In The Predator, Olivia Munn’s Dr. Casey Bracket speculates that either the Predator aliens are visiting earth often to collect as many sterling human specimens as possible before the planet dies, or they’re readying for colonization, since soon the planet’s overall temperature will become uninhabitable for most human life. Regardless, our future’s bleak, and no amount of Shane Black’s wisecracks can dispel the desperation at the heart of his movie’s plot.
In Ready Player One, our cities are endless wastes of trash and stacked jalopies, reality no longer viable, so the human race escapes to virtual reality—finds worth there, makes friends there, competes there, falls in love there—with the final reward for succeeding within that virtual realm a sanctioned life of nostalgia. Escaping the present by hiding in the past.

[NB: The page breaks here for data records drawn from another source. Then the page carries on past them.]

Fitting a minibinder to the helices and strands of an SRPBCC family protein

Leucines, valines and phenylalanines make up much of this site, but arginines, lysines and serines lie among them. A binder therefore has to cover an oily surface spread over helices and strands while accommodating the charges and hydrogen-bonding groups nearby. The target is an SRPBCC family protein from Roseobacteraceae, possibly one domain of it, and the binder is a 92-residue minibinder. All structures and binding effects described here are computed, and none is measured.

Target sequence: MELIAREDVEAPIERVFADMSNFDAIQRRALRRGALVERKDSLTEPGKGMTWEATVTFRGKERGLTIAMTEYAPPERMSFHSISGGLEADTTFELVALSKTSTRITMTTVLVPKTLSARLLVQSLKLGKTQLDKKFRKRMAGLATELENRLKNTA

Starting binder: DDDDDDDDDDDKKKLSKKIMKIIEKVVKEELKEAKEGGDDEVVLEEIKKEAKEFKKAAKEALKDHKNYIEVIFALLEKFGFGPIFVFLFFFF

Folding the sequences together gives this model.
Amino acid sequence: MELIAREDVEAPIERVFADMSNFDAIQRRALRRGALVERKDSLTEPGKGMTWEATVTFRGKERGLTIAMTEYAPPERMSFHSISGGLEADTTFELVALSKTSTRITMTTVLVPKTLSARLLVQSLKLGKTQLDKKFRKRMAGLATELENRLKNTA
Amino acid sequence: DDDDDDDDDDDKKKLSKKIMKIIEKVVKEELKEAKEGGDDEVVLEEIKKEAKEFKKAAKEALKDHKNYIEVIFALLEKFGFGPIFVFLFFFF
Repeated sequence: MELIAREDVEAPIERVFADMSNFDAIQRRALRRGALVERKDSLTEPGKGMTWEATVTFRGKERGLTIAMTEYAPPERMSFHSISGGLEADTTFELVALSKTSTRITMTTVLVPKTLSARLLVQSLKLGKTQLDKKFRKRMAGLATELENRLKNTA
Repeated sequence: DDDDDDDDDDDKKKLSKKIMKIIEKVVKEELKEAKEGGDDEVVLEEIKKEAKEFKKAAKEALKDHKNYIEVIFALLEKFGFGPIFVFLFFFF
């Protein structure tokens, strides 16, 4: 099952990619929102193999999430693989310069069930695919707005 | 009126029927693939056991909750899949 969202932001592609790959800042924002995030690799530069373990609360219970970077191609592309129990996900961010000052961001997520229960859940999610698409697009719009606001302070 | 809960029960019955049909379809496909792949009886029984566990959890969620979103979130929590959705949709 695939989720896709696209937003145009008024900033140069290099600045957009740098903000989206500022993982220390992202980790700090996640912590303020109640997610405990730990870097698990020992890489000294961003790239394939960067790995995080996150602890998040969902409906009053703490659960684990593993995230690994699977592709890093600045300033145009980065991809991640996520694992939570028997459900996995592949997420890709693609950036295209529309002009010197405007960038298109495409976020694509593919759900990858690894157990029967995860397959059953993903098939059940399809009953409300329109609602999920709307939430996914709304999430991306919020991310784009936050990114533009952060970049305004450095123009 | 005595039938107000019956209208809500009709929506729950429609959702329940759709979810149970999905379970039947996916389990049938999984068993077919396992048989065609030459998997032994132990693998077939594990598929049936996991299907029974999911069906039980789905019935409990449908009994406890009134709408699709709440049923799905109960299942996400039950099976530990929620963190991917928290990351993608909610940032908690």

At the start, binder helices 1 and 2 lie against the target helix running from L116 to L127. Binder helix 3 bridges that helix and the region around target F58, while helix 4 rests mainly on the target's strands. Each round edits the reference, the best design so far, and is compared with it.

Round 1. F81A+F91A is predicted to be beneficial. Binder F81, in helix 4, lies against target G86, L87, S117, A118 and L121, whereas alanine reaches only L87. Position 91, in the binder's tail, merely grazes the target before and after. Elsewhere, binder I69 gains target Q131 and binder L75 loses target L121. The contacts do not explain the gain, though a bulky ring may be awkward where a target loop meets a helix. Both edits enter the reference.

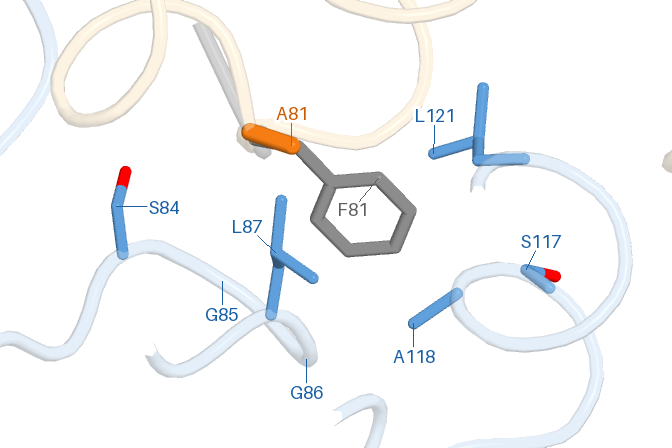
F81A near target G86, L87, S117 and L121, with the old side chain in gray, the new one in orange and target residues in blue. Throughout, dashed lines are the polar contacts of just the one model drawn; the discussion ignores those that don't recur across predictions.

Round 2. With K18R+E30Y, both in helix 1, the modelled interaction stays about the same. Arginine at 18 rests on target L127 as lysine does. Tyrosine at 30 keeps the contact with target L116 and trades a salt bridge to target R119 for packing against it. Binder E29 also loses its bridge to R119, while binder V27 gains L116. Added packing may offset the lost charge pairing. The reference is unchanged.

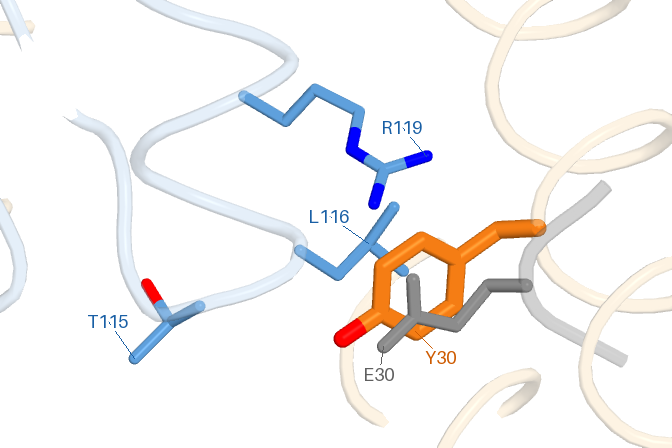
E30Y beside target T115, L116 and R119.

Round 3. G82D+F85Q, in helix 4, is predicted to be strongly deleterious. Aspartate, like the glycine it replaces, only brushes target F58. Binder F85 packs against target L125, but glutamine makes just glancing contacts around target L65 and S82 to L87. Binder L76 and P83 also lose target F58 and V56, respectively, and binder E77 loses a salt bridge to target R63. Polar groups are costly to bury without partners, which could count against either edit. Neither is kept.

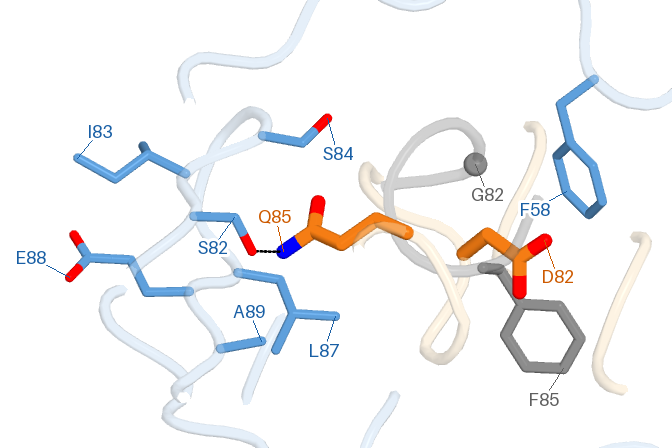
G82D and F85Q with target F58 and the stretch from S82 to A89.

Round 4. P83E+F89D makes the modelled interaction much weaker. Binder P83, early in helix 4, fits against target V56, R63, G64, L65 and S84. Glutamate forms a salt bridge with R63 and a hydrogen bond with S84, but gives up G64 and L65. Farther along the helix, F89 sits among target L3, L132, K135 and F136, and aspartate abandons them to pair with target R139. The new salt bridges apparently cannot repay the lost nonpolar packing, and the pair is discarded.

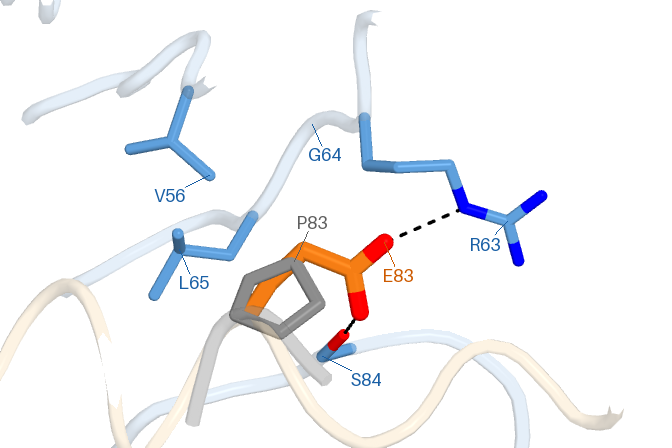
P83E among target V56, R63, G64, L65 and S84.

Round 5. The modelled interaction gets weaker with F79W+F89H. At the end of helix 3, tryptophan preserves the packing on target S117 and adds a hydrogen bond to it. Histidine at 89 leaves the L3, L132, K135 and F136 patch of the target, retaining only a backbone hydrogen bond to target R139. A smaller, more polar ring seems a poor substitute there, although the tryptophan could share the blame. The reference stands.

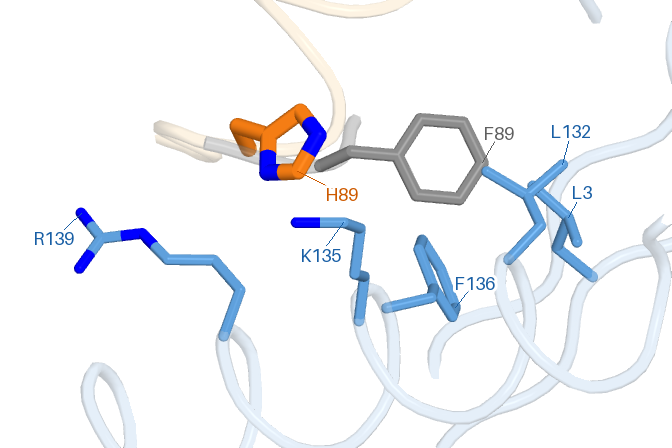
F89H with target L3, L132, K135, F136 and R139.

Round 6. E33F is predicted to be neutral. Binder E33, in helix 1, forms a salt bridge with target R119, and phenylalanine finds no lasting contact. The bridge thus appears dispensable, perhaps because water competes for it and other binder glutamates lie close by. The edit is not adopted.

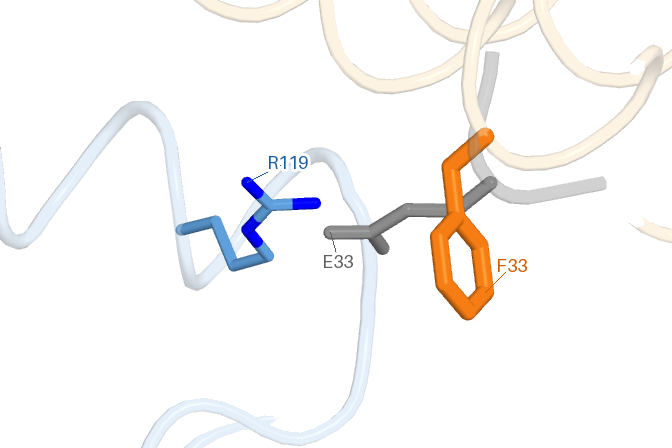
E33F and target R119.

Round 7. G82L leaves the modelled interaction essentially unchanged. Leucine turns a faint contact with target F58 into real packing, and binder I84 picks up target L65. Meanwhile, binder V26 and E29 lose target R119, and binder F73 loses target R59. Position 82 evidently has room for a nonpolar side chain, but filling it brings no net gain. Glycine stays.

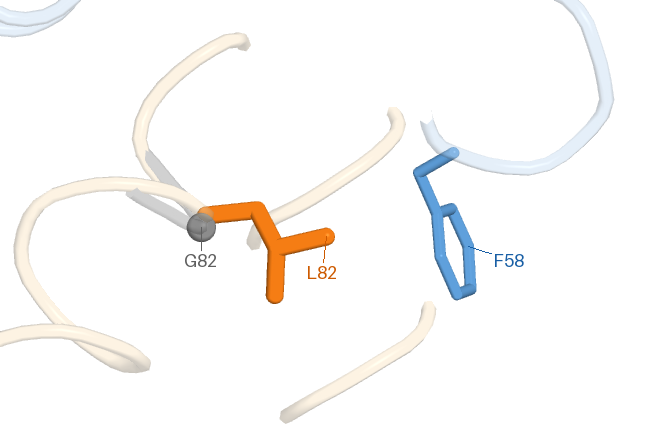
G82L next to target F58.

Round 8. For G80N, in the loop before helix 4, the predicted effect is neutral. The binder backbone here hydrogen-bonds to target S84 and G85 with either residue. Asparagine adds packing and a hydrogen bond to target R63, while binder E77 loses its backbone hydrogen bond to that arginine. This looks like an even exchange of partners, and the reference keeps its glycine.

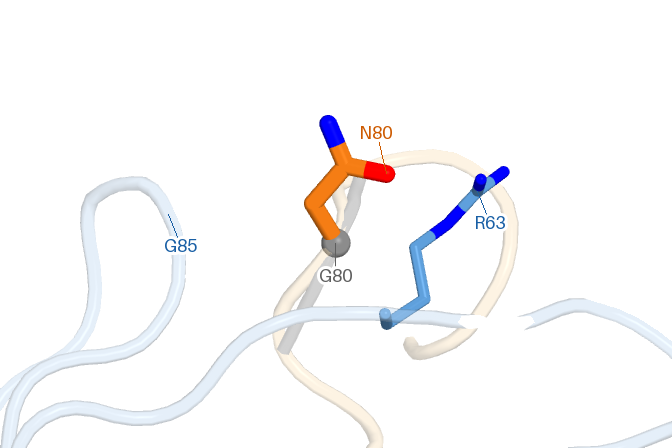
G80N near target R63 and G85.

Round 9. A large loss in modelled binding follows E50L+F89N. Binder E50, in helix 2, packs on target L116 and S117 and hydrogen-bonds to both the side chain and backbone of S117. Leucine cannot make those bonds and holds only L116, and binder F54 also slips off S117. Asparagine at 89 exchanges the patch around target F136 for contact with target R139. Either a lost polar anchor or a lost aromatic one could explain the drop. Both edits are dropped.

Even within smaller films, eradication looms. First Reformed presents our environmental crisis as a spiritual one, an untenable split between how a faithful person must act and how most of us don’t. Hold the Dark, Jeremy Saulnier’s follow-up to Green Room, thrusts writer and wolf expert Russell Core (Jeffrey Wright) into the Alaskan tundra, never allowing to him to leave behind civilization’s ills. The mother of a murdered boy (Riley Keough) whispers to him, sullenly, “There’s something wrong with the sky.” The wolves at her door are acting strangely, “savaging” their young due to what Core describes as considerable changes in their environment. Obvious metaphor or not, we have ruined our world. We kill our young.
Reckoning with an ecological apocalypse is now expected of us, a facet of life. So we do what we’ve always done, which is to bargain with the universe, to find a way out. Though we know how Neil Armstrong’s story ends, First Man makes heroic this quest to leave the earth behind because we need to leave the earth behind. We have accepted that “there’s something wrong with the sky” because there has been something wrong with the sky for a long time now. Like a distant dream, we’ve thought of catastrophe as an incomprehensible act. First Man makes that comprehensible, collapsing our past endeavors into the present by representing every step—powdery or cacophonous or otherwise—as an immediate, dangerous reminder of our impending devastation. That our time is almost up. That our last chance has likely passed. And that no one will save us.